The Golden Menorah in More Detail

The menorah represents the tree of life; the oil represents the Spirit of Elohim in the believer’s life. It also represents Yeshua the tree or vine with believers as the branches grafted in to the “trunk” of the tree or Yeshua and receiving the Spirit of life from him. As a result of Yeshua’s Spirit in the believer’s life the fruits and gifts of the Spirit of Elohim shine like a menorah on a hill into the surrounding darkness of this world. Gold represents the pure (divine) character of Yeshua and the believer, and oil represents the Spirit of Elohim through whose work in the believer’s life that pure gold-like character is formed and refined.
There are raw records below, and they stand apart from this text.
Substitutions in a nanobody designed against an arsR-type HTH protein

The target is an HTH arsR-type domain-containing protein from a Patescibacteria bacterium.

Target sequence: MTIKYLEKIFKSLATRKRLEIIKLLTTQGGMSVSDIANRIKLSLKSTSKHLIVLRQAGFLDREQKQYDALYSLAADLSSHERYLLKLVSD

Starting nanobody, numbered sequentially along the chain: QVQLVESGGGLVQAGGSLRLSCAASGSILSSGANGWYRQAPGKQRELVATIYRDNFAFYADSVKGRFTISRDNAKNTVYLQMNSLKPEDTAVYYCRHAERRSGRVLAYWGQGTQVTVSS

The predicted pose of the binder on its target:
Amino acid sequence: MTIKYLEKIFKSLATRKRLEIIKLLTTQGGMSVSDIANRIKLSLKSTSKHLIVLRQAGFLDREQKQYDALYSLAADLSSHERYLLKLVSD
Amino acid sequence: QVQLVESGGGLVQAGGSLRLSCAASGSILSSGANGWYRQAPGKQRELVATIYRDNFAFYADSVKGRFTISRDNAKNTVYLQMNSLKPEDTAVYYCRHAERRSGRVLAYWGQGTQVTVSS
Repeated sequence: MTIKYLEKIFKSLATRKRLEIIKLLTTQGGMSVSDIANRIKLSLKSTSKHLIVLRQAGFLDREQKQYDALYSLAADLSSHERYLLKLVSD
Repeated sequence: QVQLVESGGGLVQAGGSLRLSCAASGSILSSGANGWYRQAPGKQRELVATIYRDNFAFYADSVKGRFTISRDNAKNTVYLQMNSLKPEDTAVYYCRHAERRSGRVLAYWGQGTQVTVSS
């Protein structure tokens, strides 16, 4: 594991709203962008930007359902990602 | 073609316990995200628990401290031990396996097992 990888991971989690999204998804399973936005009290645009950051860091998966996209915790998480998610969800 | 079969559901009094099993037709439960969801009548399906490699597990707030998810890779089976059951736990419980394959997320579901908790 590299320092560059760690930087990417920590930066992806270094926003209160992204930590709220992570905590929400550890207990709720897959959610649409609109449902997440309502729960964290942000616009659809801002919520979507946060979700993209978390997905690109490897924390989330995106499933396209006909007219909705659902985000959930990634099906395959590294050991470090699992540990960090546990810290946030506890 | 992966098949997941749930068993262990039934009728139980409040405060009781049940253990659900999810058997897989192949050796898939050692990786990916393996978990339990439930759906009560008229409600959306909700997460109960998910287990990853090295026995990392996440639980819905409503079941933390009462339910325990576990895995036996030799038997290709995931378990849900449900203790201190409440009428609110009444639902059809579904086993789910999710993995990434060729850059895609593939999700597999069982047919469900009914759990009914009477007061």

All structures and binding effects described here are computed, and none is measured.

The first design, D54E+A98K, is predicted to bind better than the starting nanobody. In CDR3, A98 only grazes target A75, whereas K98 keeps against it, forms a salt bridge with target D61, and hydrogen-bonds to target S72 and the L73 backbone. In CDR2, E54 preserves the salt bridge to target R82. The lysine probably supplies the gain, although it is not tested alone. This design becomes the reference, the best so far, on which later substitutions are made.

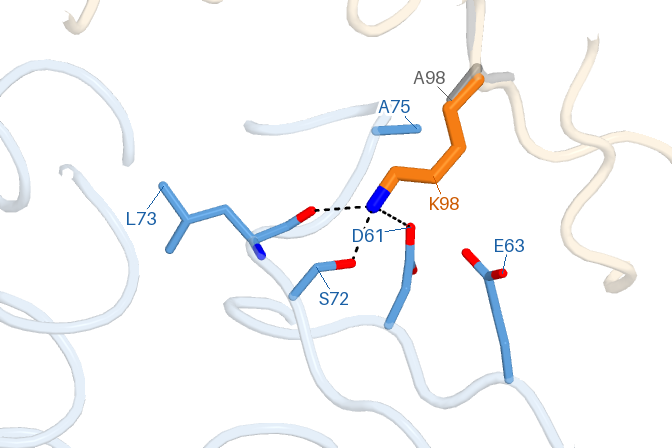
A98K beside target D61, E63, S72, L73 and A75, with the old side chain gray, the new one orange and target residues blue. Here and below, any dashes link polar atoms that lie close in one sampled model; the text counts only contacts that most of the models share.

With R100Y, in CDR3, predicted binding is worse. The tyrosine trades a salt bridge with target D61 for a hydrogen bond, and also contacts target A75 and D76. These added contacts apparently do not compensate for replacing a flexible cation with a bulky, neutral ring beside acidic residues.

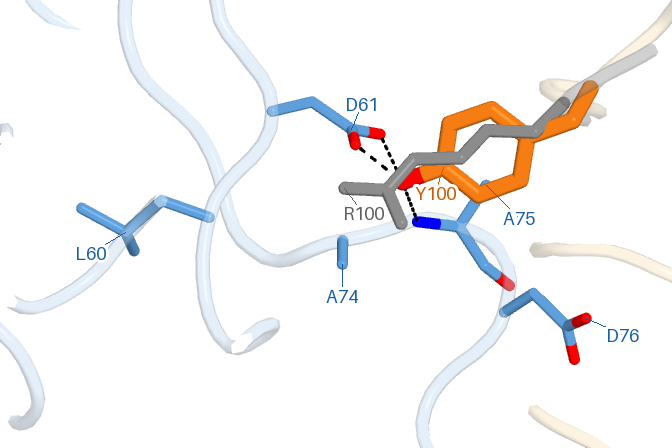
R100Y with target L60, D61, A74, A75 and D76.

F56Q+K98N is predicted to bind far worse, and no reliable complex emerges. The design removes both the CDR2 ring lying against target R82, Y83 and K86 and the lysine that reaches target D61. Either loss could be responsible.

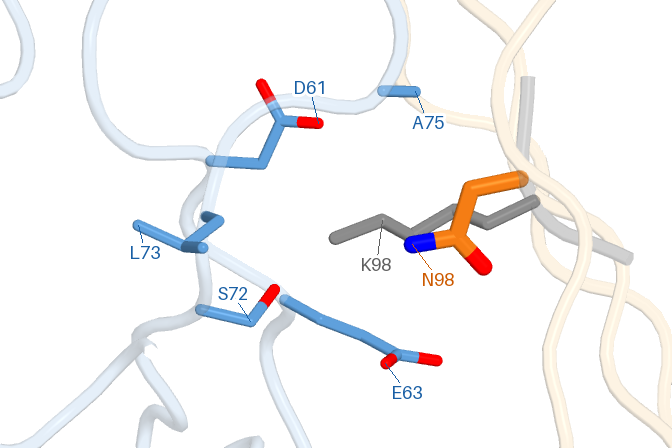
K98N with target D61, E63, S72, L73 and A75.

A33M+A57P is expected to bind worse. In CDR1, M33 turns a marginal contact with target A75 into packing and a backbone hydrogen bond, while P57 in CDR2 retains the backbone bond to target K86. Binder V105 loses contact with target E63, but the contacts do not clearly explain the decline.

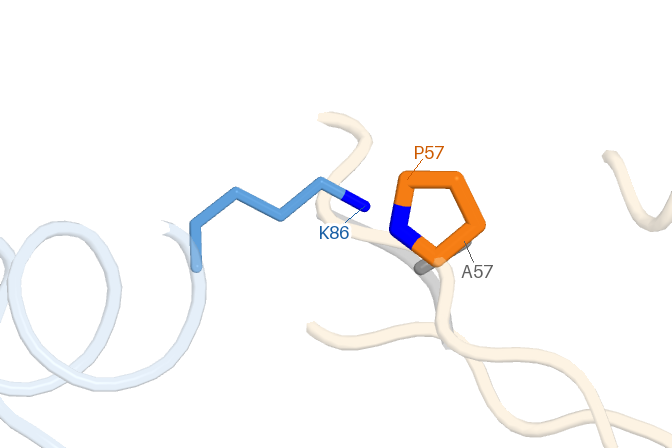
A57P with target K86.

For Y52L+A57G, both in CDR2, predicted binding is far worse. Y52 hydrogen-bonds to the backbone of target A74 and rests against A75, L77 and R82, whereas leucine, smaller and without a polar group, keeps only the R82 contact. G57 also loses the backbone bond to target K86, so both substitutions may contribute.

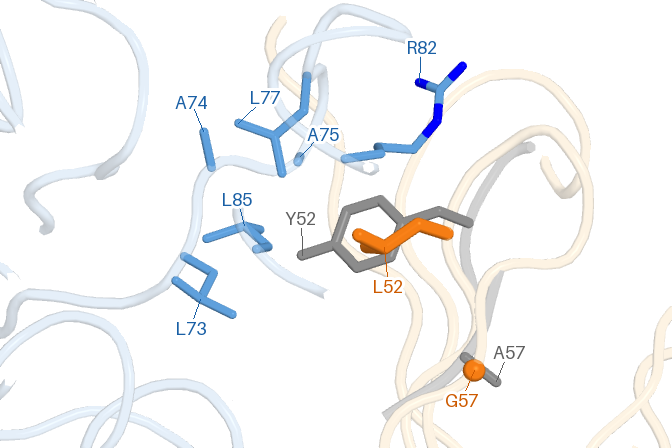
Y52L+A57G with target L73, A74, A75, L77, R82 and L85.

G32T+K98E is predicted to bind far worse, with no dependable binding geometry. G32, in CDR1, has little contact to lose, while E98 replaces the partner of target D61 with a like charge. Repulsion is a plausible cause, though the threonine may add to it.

Prophetically the menorah points to the Day of Pentecost or Feast of the Harvest of First Fruits (Shavuot) when the Spirit of Elohim was poured out upon YHVH’s people and the Torah-law was written on their hearts empowering them to walk in the paths of Torah-light/righteousness (Ps 119:105, 172) and to share the good news or gospel with others.

It is estimated that the menorah was constructed of 90 pounds of gold, which is 1440 ounces. If gold is $1200 per ounce the menorah would have been worth $1,728,000 in the value of the gold alone, not including the workmanship to construct it.
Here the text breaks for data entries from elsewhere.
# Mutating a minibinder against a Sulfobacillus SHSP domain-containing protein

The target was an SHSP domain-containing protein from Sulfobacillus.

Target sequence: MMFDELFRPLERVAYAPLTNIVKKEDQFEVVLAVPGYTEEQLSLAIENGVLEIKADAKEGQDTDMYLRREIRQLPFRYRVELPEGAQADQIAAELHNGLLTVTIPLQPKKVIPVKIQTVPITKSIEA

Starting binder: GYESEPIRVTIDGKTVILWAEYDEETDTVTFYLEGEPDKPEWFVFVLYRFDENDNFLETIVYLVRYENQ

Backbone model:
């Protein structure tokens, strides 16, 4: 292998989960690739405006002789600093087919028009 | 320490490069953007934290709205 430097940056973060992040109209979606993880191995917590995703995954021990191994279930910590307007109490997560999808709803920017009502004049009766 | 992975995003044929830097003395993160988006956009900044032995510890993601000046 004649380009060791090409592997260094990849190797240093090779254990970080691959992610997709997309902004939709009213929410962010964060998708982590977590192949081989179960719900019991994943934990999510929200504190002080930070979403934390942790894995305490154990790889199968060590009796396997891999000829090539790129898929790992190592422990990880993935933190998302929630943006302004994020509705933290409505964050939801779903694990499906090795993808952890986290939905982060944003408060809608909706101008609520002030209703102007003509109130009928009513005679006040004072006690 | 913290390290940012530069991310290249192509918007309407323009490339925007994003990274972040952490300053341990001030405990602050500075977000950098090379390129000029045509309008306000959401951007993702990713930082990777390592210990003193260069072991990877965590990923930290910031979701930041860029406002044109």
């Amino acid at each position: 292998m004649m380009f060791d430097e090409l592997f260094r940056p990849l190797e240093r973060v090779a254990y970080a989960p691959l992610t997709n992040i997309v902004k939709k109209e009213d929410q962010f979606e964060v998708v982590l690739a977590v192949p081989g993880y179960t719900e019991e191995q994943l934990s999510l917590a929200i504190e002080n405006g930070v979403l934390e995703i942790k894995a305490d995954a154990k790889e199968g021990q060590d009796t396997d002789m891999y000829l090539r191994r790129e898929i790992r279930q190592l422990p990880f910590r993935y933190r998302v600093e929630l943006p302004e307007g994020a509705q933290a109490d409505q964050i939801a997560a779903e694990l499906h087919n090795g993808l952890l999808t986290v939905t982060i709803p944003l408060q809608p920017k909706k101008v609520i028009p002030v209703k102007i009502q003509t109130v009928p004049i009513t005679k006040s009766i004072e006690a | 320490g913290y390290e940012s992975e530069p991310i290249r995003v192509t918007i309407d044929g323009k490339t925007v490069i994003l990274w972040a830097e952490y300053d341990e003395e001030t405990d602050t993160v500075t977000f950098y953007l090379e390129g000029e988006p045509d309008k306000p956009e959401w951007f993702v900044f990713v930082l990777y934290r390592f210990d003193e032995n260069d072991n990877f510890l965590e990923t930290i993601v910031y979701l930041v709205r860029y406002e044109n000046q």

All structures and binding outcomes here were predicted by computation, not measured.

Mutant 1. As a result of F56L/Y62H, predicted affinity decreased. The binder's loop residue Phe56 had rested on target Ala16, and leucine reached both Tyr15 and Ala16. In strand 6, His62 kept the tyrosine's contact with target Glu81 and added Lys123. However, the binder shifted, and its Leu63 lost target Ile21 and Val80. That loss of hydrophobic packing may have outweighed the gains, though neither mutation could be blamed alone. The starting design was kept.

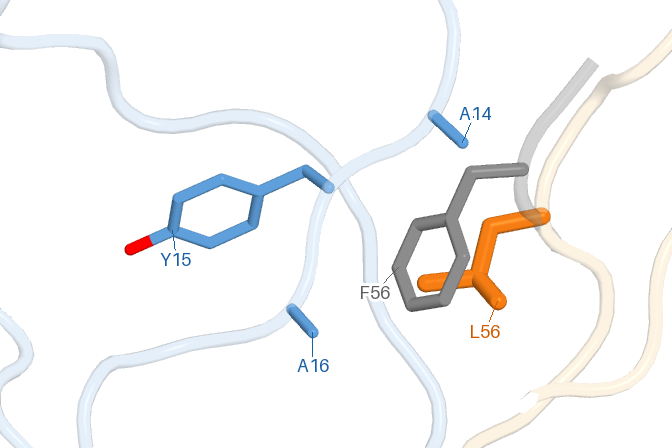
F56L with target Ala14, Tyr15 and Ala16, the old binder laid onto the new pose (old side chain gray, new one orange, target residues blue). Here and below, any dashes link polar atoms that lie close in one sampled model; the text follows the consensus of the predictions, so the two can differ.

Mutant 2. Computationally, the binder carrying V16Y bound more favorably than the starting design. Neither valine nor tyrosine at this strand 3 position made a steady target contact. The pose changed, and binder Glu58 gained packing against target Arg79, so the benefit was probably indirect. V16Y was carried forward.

Some believe that the light of the menorah was reflected to point only forward. It was the only light in the set-apart place. We are to go forward only in our spiritual walk, not backward. Advance spiritually in light, but retreat and you do so in darkness (Ps 119:105).

The almond tree is the first fruit tree that blossoms in the spring in Israel. Yeshua is the firstborn among many brethren. The seven branches of the menorah, which are a picture of Yeshua, corresponds to the seven spirits of YHVH in Isaiah 11:2 and Revelation 4:5.

The wicks of the menorah were made from the priest’s worn out or discarded garments. From this we learn that we can’t discard the work of yesterday’s ministers, for we stand on their shoulders and use what they put into us to light our path spiritually to see what is ahead for us. What are we leaving behind us for the next generation?

Matthew Henry says in his biblical commentary on Exodus 27:20 that the pure oil signifies the gifts and fruits of the Set-Apart Spirit which all believers receive from Messiah (Mashiach) who is the oil-anointed One. Mashiach is the vine to which we are attached, for we are the arms and branches (John 15:1–2) and the branches are attached to the sustenance-carrying vascular system of the main trunk (as pictured by the hollow-tubed seven-branched gold menorah). The menorah is another picture of Yeshua who is the tree of life to which we must be attached. Only then will we be lights shining the fruits and gifts of the Spirit into the darkness of men’s lives as Yeshua commanded us to be (i.e. menorahs on a hill, Matt 5:14–16). That is why the symbol of the elect body of believers is the menorah as we see in Revelation 1:13 and 20.

 

The menorah, not the cross should be the Christian symbol

Numbers 8:2, The menorah. The phrase toward the face of the menorah is an interesting one. The Jewish sages teach that the three wicks on the right and the three on the left were all directed toward the menorah’s central stem, thus concentrating light toward the center. The menorah symbolized that YHVH is the Source of all light (The ArtScroll Stone Edition Chumash, p. 775). What are the connotations of this for a believer in Yeshua? How did Yeshua describe himself? (See John 8:12; 9:5.) Moreover, what did he mean when he said that “I am the vine and you are the branches?” (John 15:5) What does this mean and how is this pointing to a type of human menorah? Now relate this to the seven Messianic assemblies of Revelation 2 and 3 being likened to menorahs (Rev 1:13, 20). Is Yeshua the center of all that we do? Do we place all of our focus on him? Can we say, as the Apostle Paul did, that “in him we live and move and have our being” (Acts 17:28)? Does the power of his resurrected life and anointing flow through you even as oil was in the menorah and sap flows through a tree to its branches?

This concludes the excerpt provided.